Now, I don’t know if that adage holds true for the NFL today. I stopped caring about sportsball at least a decade ago. But I do know that a great defense still wins the game of personal finance. You avoid the ten financial mistakes outlined below, and the odds are you’ll do very well financially.

1. Don’t Have Kids You Can’t Afford

Kids are costly not just because they’re needy little buggers who aren’t shy about voicing their demands (we want more!). Kids are also costly because they’re a great time suck. If you have kids before you’ve completed your formal education or established a worthwhile career, you’re screwed. The time and energy needed to reverse your fortunes will be in short supply.

2. Don’t Commit Crimes

You don’t commit crimes first and foremost because a good person doesn’t prey on his or her fellow man. But you also don’t commit crimes because our judicial system exacts a terrible toll on the finances of the lawless. Lawyers are very expensive and it’s super hard to max out your 401(k) when you’re residing in a prison cell.

3. Don’t Smoke

Smoking is unkind to your current paycheck and cruel to your long-term health—which means smoking will be even more unkind to your future paycheck. The cost of a daily smoking habit + the costs of smoking-related healthcare = broke and miserable.

4. Don’t Party Like a Rockstar

Besides an injury that irrevocably enfeebles your brain, eyes, ears, or limbs, I can’t think of anything more harmful to your ability to remain employable than drug or alcohol addiction.

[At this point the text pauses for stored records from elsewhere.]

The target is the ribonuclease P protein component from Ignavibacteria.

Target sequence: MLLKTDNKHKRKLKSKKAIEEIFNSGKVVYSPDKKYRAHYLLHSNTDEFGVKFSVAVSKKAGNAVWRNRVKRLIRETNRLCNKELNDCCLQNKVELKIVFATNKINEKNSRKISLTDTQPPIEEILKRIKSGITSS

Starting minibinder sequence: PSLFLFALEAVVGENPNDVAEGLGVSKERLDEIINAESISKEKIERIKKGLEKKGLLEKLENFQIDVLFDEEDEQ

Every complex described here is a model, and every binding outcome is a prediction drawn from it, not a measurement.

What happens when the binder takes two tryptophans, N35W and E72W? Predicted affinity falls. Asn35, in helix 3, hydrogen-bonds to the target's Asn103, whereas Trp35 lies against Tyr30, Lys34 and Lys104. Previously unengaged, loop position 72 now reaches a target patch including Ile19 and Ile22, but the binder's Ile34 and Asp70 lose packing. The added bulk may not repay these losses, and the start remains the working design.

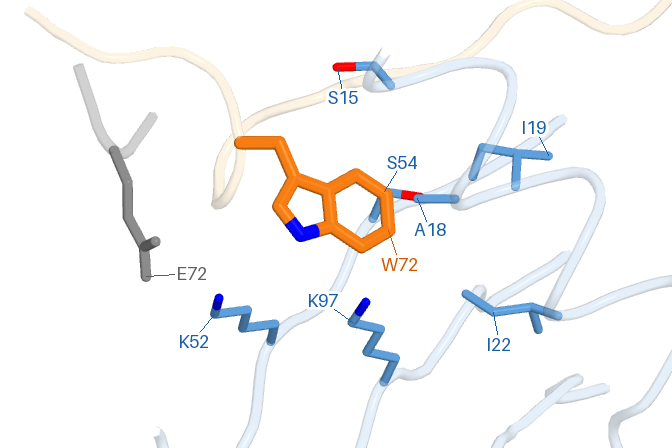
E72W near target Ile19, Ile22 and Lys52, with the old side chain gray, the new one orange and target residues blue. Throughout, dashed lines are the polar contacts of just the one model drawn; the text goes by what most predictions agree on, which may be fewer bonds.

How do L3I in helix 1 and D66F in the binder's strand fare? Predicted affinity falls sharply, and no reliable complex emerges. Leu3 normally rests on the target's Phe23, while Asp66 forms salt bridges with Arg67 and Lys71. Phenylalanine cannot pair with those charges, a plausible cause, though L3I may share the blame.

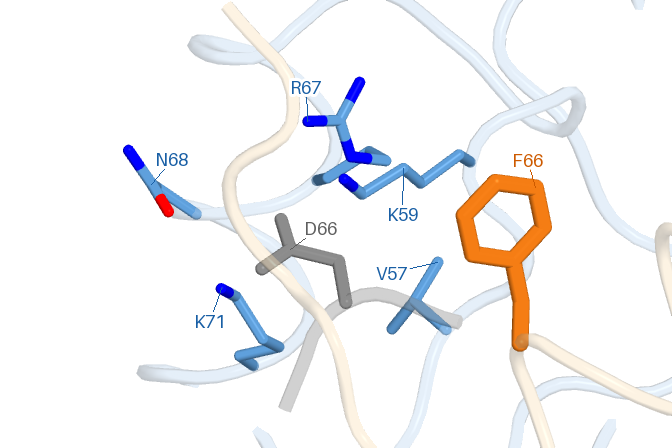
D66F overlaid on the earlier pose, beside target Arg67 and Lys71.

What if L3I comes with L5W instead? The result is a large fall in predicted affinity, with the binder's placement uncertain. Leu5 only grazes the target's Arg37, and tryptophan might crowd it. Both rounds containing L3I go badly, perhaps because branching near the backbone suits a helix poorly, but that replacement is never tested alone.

Drink sparingly or not at all and avoid drugs altogether. And avoid people who don’t drink sparingly and don’t avoid drugs altogether.

5. Don’t Consider a Bachelor’s Degree Your Birthright

As many Americans have sadly discovered, a bachelor’s degree isn’t exactly a bullet train to Successville. I, for instance, studied sociology, journalism, and public administration throughout my desultory college career, and my degrees did little to advance my financial well-being. No employer on earth was willing to hire me to solve homelessness, scribble about the daily carnage on America’s streets, or administer the operation of some government bureaucracy. I did, however, find employers willing to hire me to mix cement, stock warehouse shelves, and pick up roadkill.

The ROI on a bachelor’s degree is very dicey for three main reasons:

  1. It’s inefficient. In order to get a bachelor’s degree—a credential that allegedly proves to would-be employers that you have the requisite knowledge they’re looking for—you have to take and pass 40 courses. But of those 40 courses, only 12 to 15 will pertain to your major. Let that sink in. The knowledge necessary for an entry-level job in most fields can be obtained by taking and passing 12 to 15 courses. But colleges won’t certify your competency in your chosen major (i.e., award you a bachelor’s degree) unless you take and pass an additional 25 to 28 superfluous courses. In what other areas of life would we tolerate a business model that mandated such inefficiency? If you could adequately feed your family with a single large pizza pie, would you frequent a pizzeria that wouldn’t sell you a single large pizza pie—its minimum order was three large pies?
  2. It’s rife with economically useless majors. Not all majors are economically equal. Someone with a chemical engineering degree has far more value in the labor market than someone with a sociology degree. This doesn’t mean, of course, that sociology is devoid of any intrinsic value. Studying sociology can make you a much more thoughtful human being. It just means that a sociology degree has little commercial value. Elon Musk isn’t hiring any sociology majors to man his battery factories. He is hiring chemical engineers, though.
  3. It’s expensive. For my last semester at Buffalo University (Spring 1984), I took the standard five courses and my bill for tuition and fees totaled $540. I was literally able to cash-flow my education by working part-time in a movie theater (20 hours x $3.35 x 15 weeks  = $1,005). That’s not possible today. Tuition and fees at Buffalo University now total $5,262 per semester. Working part-time at a minimum wage job now only covers two-thirds of that cost (20 hours x $11.80 x 15 weeks = $3,540).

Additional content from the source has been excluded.